Experts from UCL, Royal Free Hospital, and biotechnology company Freeline Therapeutics tested and are still evaluating a new type of adeno-associated virus (AAV) gene therapy candidate, called FLT180a, to treat severe and moderately severe cases of the condition for the paper, which was published in the New England Journal of Medicine.

Haemophilia B is a rare genetic bleeding disorder that is passed down from parent to child. It is caused by low levels of the factor IX (FIX) protein, which is needed to make blood clots that stop or stop bleeding. A more severe form of haemophilia B is far more common in men since the gene that makes the FIX protein is found only on the X chromosome.

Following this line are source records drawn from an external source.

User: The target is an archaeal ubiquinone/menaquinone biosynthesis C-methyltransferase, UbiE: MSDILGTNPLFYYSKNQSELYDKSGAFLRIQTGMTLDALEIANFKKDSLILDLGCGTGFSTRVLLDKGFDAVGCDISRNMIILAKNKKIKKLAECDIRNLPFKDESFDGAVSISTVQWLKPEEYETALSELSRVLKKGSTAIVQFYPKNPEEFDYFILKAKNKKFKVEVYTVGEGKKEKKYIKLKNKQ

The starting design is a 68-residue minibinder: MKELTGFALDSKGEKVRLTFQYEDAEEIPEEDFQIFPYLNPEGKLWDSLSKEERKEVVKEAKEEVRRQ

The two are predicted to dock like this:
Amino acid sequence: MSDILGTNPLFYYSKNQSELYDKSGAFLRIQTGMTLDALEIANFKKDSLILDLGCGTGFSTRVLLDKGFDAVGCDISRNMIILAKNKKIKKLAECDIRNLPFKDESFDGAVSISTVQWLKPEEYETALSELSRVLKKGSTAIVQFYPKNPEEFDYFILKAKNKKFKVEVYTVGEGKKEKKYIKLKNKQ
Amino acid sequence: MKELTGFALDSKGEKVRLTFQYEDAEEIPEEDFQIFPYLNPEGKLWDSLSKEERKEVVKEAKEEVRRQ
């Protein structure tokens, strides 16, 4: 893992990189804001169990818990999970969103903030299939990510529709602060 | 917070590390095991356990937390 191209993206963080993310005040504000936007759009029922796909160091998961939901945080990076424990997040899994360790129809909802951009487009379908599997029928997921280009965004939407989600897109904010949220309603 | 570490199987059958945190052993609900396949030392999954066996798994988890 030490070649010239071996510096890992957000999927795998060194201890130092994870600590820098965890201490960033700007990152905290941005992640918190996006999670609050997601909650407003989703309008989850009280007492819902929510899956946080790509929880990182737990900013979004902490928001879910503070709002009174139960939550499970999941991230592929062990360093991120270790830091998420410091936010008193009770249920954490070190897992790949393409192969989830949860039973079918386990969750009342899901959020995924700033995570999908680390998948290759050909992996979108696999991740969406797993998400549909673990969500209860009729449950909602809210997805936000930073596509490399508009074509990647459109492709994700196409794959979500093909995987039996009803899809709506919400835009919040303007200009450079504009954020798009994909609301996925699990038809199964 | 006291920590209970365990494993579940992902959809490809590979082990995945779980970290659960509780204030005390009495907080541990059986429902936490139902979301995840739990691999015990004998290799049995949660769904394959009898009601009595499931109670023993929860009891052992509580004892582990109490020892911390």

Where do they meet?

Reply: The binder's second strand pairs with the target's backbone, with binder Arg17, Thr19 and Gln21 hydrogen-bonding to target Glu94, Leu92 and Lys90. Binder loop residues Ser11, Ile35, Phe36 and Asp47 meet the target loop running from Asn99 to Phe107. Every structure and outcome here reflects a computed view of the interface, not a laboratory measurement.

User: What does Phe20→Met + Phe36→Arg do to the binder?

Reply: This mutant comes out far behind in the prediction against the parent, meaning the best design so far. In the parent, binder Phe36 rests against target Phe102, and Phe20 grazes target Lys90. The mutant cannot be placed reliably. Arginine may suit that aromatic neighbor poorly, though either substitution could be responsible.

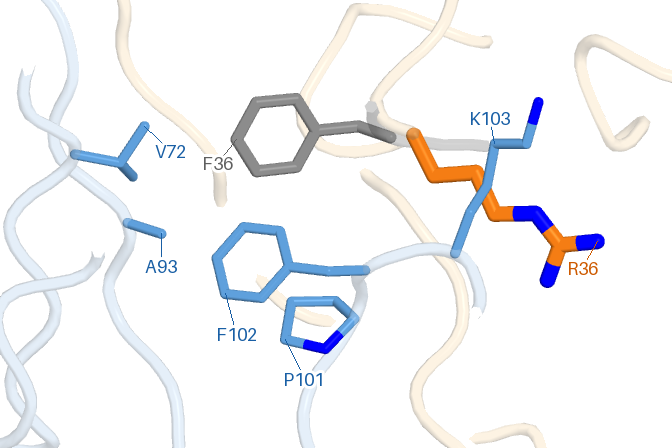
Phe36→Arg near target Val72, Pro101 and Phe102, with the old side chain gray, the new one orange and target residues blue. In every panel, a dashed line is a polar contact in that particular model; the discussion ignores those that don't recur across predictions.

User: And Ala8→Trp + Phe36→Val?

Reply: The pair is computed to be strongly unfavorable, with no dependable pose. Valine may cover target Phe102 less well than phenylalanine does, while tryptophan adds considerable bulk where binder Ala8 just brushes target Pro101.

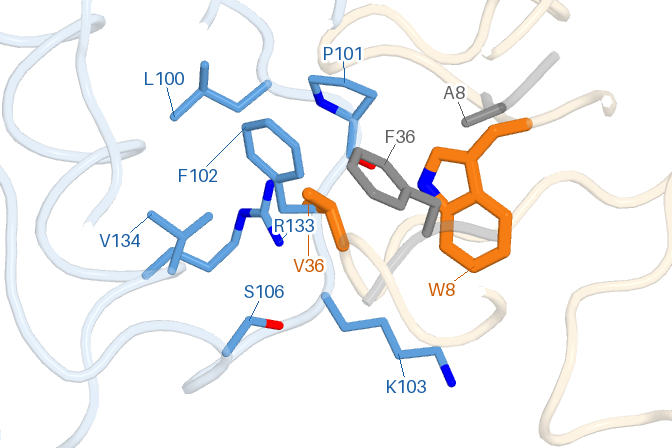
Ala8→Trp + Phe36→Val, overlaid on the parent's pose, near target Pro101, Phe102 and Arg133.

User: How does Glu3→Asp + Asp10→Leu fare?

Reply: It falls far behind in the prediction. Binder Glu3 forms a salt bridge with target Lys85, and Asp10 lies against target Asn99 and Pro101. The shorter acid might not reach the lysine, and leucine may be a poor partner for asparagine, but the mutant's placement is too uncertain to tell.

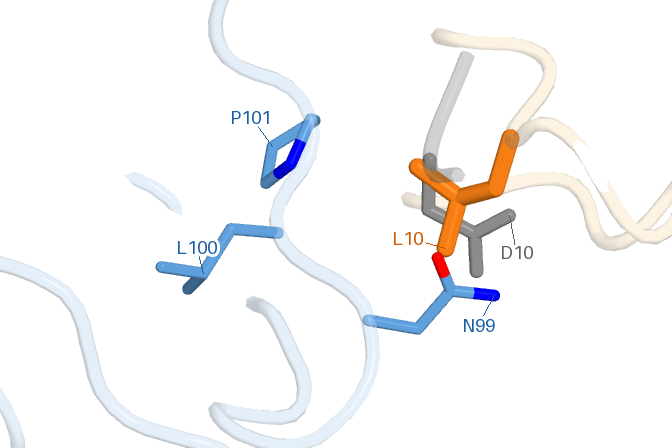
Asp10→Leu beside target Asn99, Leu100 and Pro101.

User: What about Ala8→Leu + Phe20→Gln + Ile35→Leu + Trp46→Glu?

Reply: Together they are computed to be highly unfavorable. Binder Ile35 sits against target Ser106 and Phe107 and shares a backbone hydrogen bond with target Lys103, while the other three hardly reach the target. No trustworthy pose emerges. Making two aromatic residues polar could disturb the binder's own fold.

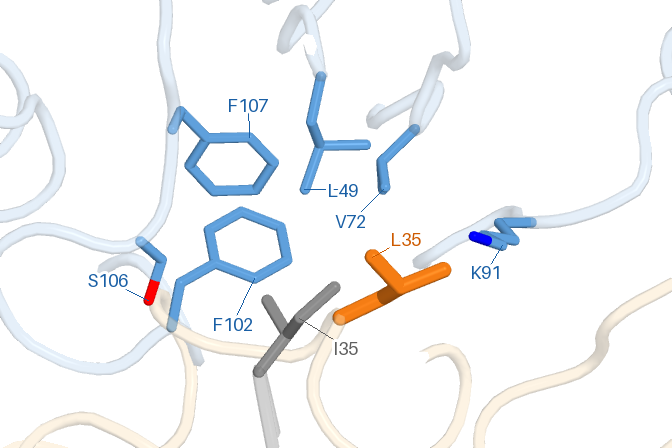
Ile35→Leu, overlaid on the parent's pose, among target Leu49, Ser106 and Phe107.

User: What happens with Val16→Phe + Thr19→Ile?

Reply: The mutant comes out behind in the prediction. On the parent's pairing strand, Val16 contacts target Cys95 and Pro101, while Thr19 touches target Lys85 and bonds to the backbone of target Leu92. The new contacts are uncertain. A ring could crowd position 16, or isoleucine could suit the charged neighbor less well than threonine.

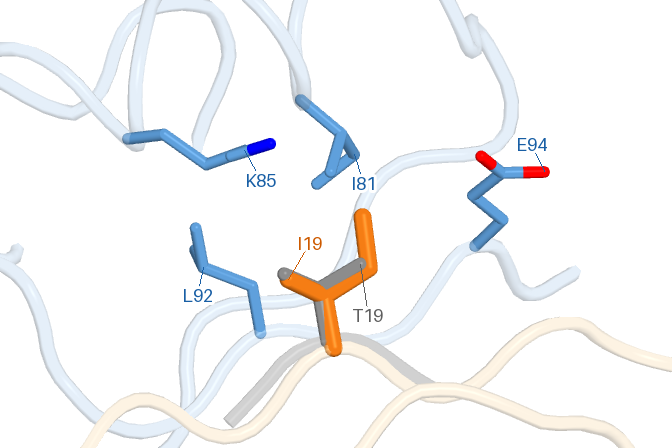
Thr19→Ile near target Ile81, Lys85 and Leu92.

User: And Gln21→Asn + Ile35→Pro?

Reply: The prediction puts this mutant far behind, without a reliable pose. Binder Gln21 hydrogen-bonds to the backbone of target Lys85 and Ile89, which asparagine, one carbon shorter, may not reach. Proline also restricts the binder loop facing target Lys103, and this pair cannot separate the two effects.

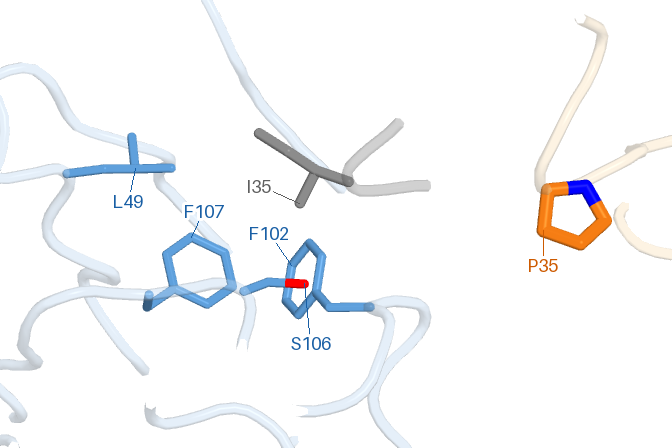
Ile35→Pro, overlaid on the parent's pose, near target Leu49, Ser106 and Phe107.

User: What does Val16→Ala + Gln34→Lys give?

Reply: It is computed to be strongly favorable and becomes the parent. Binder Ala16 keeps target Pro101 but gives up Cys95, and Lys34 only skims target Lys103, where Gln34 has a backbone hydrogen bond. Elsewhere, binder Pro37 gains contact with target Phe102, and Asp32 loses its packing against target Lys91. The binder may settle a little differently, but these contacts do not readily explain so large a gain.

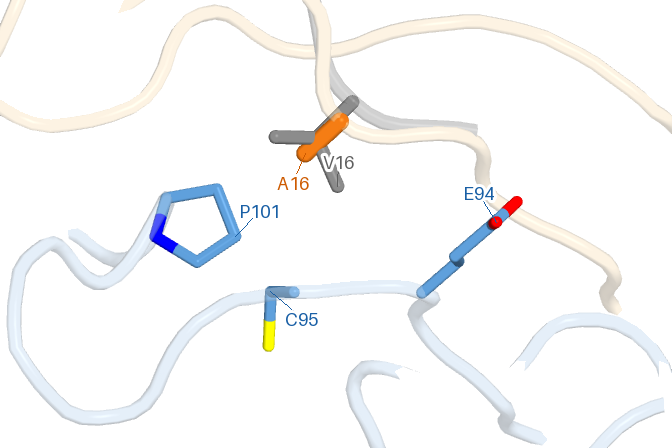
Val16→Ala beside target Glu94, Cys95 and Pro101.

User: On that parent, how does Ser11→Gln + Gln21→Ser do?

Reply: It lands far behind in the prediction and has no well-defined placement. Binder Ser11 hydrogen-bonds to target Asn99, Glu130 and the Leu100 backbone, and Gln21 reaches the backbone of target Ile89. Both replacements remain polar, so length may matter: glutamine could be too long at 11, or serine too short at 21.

Currently, haemophilia B sufferers must administer recombinant FIX, or regular replacement therapy, to themselves on a regular basis (often weekly) to stop severe bleeding. Patients may still have crippling joint injuries despite breakthroughs in treatment.

The Phase I/II multi-center clinical trial called B-AMAZE and the related long-term follow-up study found that a single treatment with FLT180a led to sustained production of FIX protein from the liver in nine out of ten patients at four different dose levels. This meant that regular replacement therapy was no longer needed.

Ten men with severe or moderately severe haemophilia B out of 17 who were screened and were 18 or older took part in the 26-week FLT180a trial. All of them are also taking part in the 15-year follow-up study to see how safe and long-lasting FIX expression is.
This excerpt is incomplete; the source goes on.